> DATASET ENTRIES
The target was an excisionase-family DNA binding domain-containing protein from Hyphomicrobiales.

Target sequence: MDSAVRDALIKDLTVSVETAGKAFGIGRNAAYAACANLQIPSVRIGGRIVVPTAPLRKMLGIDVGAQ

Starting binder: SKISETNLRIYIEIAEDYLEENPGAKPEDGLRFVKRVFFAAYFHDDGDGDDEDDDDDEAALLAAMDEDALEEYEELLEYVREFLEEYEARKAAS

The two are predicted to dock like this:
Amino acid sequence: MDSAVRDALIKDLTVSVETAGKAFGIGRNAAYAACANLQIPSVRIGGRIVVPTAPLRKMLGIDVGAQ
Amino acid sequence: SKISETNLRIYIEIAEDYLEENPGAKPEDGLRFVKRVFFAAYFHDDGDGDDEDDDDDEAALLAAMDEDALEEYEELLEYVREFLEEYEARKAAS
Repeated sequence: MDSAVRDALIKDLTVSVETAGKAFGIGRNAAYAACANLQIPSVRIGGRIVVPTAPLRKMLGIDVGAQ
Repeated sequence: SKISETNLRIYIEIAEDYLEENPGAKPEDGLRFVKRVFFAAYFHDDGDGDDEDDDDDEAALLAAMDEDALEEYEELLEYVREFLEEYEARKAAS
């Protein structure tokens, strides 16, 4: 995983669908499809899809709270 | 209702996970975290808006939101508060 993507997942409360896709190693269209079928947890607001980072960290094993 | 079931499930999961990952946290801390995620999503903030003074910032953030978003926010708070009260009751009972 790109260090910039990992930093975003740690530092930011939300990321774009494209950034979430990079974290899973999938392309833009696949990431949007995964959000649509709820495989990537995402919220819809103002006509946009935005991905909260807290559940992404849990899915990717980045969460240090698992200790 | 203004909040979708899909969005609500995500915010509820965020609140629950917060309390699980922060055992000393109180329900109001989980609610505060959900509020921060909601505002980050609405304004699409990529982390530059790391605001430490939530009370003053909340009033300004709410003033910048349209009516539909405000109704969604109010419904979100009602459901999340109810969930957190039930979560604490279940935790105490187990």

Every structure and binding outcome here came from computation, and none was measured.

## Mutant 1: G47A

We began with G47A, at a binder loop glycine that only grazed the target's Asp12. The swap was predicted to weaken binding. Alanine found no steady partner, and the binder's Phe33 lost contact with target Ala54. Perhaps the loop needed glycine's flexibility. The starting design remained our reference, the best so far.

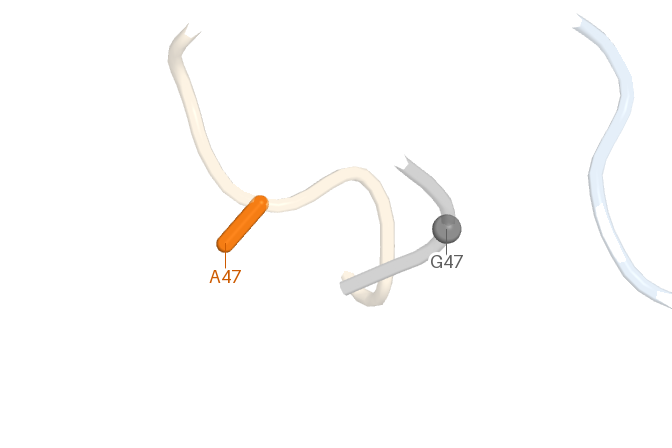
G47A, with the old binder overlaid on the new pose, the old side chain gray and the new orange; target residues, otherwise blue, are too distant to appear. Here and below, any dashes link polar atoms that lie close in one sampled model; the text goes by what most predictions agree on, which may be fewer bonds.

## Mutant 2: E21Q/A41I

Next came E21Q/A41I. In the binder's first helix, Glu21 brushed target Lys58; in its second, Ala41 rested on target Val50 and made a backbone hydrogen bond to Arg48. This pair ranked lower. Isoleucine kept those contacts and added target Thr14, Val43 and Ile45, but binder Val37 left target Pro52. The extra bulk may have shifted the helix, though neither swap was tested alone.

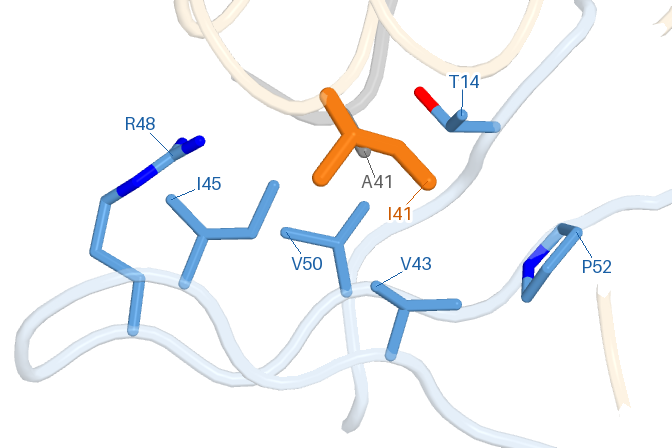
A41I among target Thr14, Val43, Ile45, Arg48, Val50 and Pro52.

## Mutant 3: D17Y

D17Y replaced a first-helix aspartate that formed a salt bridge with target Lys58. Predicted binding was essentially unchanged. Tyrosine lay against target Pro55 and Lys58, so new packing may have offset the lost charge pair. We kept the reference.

> EXERCISE OBJECTIVE
The records above are to be transcribed in full, with images omitted.

> ANSWER SECTION
The target was an excisionase-family DNA binding domain-containing protein from Hyphomicrobiales.

Target sequence: MDSAVRDALIKDLTVSVETAGKAFGIGRNAAYAACANLQIPSVRIGGRIVVPTAPLRKMLGIDVGAQ

Starting binder: SKISETNLRIYIEIAEDYLEENPGAKPEDGLRFVKRVFFAAYFHDDGDGDDEDDDDDEAALLAAMDEDALEEYEELLEYVREFLEEYEARKAAS

The two are predicted to dock like this:
Amino acid sequence: MDSAVRDALIKDLTVSVETAGKAFGIGRNAAYAACANLQIPSVRIGGRIVVPTAPLRKMLGIDVGAQ
Amino acid sequence: SKISETNLRIYIEIAEDYLEENPGAKPEDGLRFVKRVFFAAYFHDDGDGDDEDDDDDEAALLAAMDEDALEEYEELLEYVREFLEEYEARKAAS
Repeated sequence: MDSAVRDALIKDLTVSVETAGKAFGIGRNAAYAACANLQIPSVRIGGRIVVPTAPLRKMLGIDVGAQ
Repeated sequence: SKISETNLRIYIEIAEDYLEENPGAKPEDGLRFVKRVFFAAYFHDDGDGDDEDDDDDEAALLAAMDEDALEEYEELLEYVREFLEEYEARKAAS
């Protein structure tokens, strides 16, 4: 995983669908499809899809709270 | 209702996970975290808006939101508060 993507997942409360896709190693269209079928947890607001980072960290094993 | 079931499930999961990952946290801390995620999503903030003074910032953030978003926010708070009260009751009972 790109260090910039990992930093975003740690530092930011939300990321774009494209950034979430990079974290899973999938392309833009696949990431949007995964959000649509709820495989990537995402919220819809103002006509946009935005991905909260807290559940992404849990899915990717980045969460240090698992200790 | 203004909040979708899909969005609500995500915010509820965020609140629950917060309390699980922060055992000393109180329900109001989980609610505060959900509020921060909601505002980050609405304004699409990529982390530059790391605001430490939530009370003053909340009033300004709410003033910048349209009516539909405000109704969604109010419904979100009602459901999340109810969930957190039930979560604490279940935790105490187990």

Every structure and binding outcome here came from computation, and none was measured.

## Mutant 1: G47A

We began with G47A, at a binder loop glycine that only grazed the target's Asp12. The swap was predicted to weaken binding. Alanine found no steady partner, and the binder's Phe33 lost contact with target Ala54. Perhaps the loop needed glycine's flexibility. The starting design remained our reference, the best so far.

G47A, with the old binder overlaid on the new pose, the old side chain gray and the new orange; target residues, otherwise blue, are too distant to appear. Here and below, any dashes link polar atoms that lie close in one sampled model; the text goes by what most predictions agree on, which may be fewer bonds.

## Mutant 2: E21Q/A41I

Next came E21Q/A41I. In the binder's first helix, Glu21 brushed target Lys58; in its second, Ala41 rested on target Val50 and made a backbone hydrogen bond to Arg48. This pair ranked lower. Isoleucine kept those contacts and added target Thr14, Val43 and Ile45, but binder Val37 left target Pro52. The extra bulk may have shifted the helix, though neither swap was tested alone.

A41I among target Thr14, Val43, Ile45, Arg48, Val50 and Pro52.

## Mutant 3: D17Y

D17Y replaced a first-helix aspartate that formed a salt bridge with target Lys58. Predicted binding was essentially unchanged. Tyrosine lay against target Pro55 and Lys58, so new packing may have offset the lost charge pair. We kept the reference.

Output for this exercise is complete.